» Exercise prompt
Wherever a line in the material contains the word "side", copy that line.

*** Input for this task Section Begins ***

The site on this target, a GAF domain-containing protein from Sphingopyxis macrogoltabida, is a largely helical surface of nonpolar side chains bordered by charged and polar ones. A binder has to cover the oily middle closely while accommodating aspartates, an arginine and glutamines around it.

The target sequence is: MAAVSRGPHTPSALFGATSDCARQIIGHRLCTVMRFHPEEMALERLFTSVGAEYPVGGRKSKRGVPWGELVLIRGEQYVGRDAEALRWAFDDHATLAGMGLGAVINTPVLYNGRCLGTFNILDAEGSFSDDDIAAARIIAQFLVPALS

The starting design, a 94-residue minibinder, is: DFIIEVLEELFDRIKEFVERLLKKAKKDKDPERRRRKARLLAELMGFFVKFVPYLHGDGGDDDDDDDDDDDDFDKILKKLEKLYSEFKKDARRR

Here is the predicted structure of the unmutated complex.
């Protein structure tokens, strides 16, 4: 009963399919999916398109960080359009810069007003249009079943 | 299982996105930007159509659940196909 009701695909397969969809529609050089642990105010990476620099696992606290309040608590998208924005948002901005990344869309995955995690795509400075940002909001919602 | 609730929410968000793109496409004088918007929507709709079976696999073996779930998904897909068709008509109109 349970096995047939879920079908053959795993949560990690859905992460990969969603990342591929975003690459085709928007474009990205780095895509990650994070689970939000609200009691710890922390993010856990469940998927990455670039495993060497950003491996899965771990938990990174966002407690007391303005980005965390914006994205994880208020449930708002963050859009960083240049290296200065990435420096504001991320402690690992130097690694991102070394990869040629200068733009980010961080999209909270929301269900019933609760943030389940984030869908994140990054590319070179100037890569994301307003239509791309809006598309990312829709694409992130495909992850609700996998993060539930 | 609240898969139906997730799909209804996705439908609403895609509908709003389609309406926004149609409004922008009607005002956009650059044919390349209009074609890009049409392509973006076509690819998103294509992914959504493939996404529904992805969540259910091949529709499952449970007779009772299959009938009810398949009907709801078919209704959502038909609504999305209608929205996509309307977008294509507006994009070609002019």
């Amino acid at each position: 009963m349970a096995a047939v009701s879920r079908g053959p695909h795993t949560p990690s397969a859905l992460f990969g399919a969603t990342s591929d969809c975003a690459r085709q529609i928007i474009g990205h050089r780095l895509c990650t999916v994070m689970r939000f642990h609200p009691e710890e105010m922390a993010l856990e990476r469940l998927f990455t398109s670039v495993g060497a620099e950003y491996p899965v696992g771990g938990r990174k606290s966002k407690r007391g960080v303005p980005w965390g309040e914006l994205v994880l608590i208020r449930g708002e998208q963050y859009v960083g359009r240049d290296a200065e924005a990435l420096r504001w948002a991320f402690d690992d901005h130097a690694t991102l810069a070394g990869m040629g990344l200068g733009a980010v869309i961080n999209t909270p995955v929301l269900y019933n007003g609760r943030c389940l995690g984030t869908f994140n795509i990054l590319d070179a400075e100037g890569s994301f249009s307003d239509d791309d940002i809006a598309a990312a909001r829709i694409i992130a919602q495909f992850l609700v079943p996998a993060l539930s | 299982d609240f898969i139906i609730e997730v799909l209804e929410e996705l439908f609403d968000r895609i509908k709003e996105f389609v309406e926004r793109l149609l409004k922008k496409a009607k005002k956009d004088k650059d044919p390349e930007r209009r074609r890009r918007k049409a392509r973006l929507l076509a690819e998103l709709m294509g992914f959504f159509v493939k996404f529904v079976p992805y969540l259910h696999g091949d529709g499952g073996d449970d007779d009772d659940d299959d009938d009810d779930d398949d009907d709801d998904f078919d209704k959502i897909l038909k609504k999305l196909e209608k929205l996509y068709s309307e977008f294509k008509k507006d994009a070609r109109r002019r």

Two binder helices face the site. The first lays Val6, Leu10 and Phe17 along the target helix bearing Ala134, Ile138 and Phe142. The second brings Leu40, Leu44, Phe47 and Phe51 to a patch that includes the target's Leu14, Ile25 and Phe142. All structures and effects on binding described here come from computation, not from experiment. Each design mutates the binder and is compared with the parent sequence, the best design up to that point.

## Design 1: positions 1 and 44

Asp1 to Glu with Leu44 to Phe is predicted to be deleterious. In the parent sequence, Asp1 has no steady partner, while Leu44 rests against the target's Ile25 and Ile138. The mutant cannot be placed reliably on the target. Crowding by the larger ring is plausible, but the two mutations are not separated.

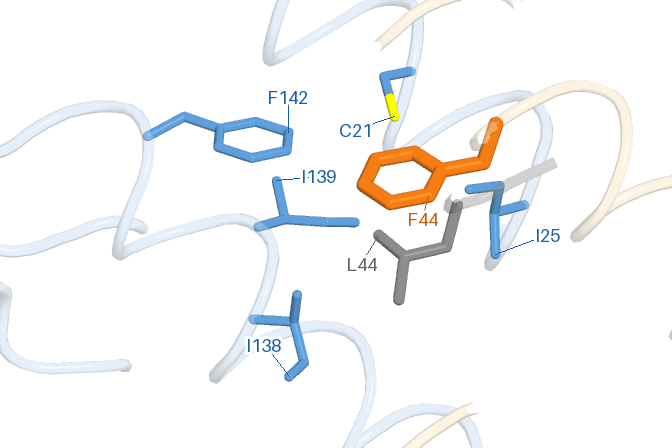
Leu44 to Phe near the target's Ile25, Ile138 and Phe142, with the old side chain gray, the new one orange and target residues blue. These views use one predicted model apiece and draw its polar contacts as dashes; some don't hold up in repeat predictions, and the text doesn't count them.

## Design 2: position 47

*** Input for this task Section Ends ***

» Task answer
The site on this target, a GAF domain-containing protein from Sphingopyxis macrogoltabida, is a largely helical surface of nonpolar side chains bordered by charged and polar ones. A binder has to cover the oily middle closely while accommodating aspartates, an arginine and glutamines around it.
Leu44 to Phe near the target's Ile25, Ile138 and Phe142, with the old side chain gray, the new one orange and target residues blue. These views use one predicted model apiece and draw its polar contacts as dashes; some don't hold up in repeat predictions, and the text doesn't count them.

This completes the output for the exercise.